Finalmente, depois de 4 horas escalando, 2 horas rapelando e 15 minutos de trilha de volta até a entrada do parque, chegamos todos bem, apesar do natural cansaço. Tivemos a cordada dos enfermos, composta por mim e pela Raquel Fedrizzi, ambos com os pés ainda lesionados, a cordada feminina da Luíza e da Raquel Alves, que voaram pedra acima, e o Alessandro junto com a Suellen que abriram caminho nessa parede gigante que muitas vezes demandava sair de um grampo sem saber onde estaria o próximo.

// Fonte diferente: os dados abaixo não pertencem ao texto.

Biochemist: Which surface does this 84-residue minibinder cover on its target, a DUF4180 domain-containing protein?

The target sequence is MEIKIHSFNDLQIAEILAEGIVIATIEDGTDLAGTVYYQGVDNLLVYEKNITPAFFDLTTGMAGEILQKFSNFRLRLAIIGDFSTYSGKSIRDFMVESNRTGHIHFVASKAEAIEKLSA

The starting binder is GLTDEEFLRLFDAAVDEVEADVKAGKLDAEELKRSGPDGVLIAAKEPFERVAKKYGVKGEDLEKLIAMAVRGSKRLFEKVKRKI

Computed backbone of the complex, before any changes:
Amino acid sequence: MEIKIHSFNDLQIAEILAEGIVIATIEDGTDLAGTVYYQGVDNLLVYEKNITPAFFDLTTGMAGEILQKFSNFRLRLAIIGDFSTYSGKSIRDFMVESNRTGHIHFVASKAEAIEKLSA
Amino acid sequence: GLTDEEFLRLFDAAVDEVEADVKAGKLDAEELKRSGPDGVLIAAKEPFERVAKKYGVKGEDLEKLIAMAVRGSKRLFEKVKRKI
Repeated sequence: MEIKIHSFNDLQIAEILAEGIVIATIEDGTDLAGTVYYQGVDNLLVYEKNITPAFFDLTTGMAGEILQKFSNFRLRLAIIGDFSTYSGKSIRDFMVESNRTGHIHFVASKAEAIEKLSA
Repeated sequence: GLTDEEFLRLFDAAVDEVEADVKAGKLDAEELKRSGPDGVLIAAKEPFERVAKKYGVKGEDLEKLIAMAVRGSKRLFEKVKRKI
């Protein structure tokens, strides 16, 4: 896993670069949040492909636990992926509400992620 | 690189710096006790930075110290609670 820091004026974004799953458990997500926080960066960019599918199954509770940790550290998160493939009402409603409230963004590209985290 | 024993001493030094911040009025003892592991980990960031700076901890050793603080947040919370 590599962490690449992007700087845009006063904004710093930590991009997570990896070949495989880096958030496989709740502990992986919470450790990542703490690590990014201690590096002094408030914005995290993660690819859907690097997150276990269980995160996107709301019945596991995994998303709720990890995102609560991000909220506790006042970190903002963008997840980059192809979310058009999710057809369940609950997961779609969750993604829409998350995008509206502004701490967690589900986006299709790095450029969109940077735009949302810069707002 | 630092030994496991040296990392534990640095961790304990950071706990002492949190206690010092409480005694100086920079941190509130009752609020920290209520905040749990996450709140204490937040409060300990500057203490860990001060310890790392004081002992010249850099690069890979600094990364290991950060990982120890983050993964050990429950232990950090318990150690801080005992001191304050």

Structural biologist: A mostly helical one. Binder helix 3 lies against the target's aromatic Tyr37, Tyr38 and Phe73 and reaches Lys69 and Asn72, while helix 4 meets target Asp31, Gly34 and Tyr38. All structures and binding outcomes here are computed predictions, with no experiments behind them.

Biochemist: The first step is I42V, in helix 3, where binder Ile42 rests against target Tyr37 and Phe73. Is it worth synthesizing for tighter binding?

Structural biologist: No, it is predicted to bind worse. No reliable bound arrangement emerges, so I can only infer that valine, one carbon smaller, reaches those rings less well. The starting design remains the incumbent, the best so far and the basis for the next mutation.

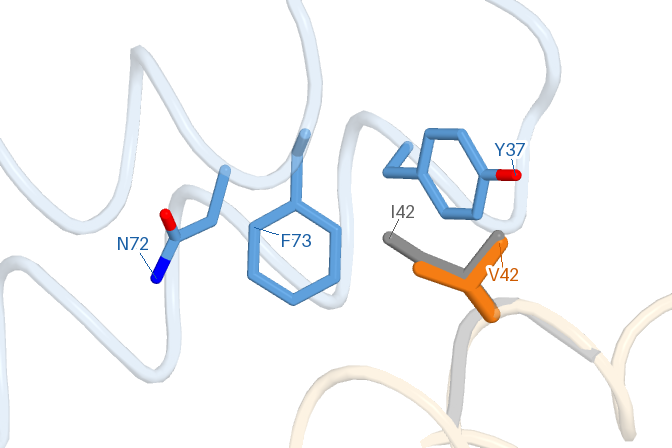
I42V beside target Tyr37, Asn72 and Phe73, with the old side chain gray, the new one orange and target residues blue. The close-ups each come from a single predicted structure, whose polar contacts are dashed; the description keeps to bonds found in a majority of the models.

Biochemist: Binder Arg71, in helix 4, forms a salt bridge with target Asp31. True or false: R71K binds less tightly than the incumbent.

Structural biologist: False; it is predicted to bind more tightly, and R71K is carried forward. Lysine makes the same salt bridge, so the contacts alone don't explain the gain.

Apesar de ser uma via simples, foi dia de algumas primeiras experiências. Para mim e mais alguns foi a via mais longa que já havíamos feito. Também foi a primeira via que a Luíza guiou inteiramente sozinha, ainda por cima um E3, que também foi novidade pra mim. Além disso, consegui finalmente escalar no Morro dos Cabritos, algo que já queria fazer há muito tempo, por ser uma parede que fica bem perto da rua e sempre ter me despertado curiosidade.
De fora do parque, já indo embora, olhamos pra cima e avistamos o bloco que marca o fim da via e onde estávamos poucas horas atrás, que lá de baixo parece minúsculo. Quase não dava pra acreditar que subimos aquilo tudo.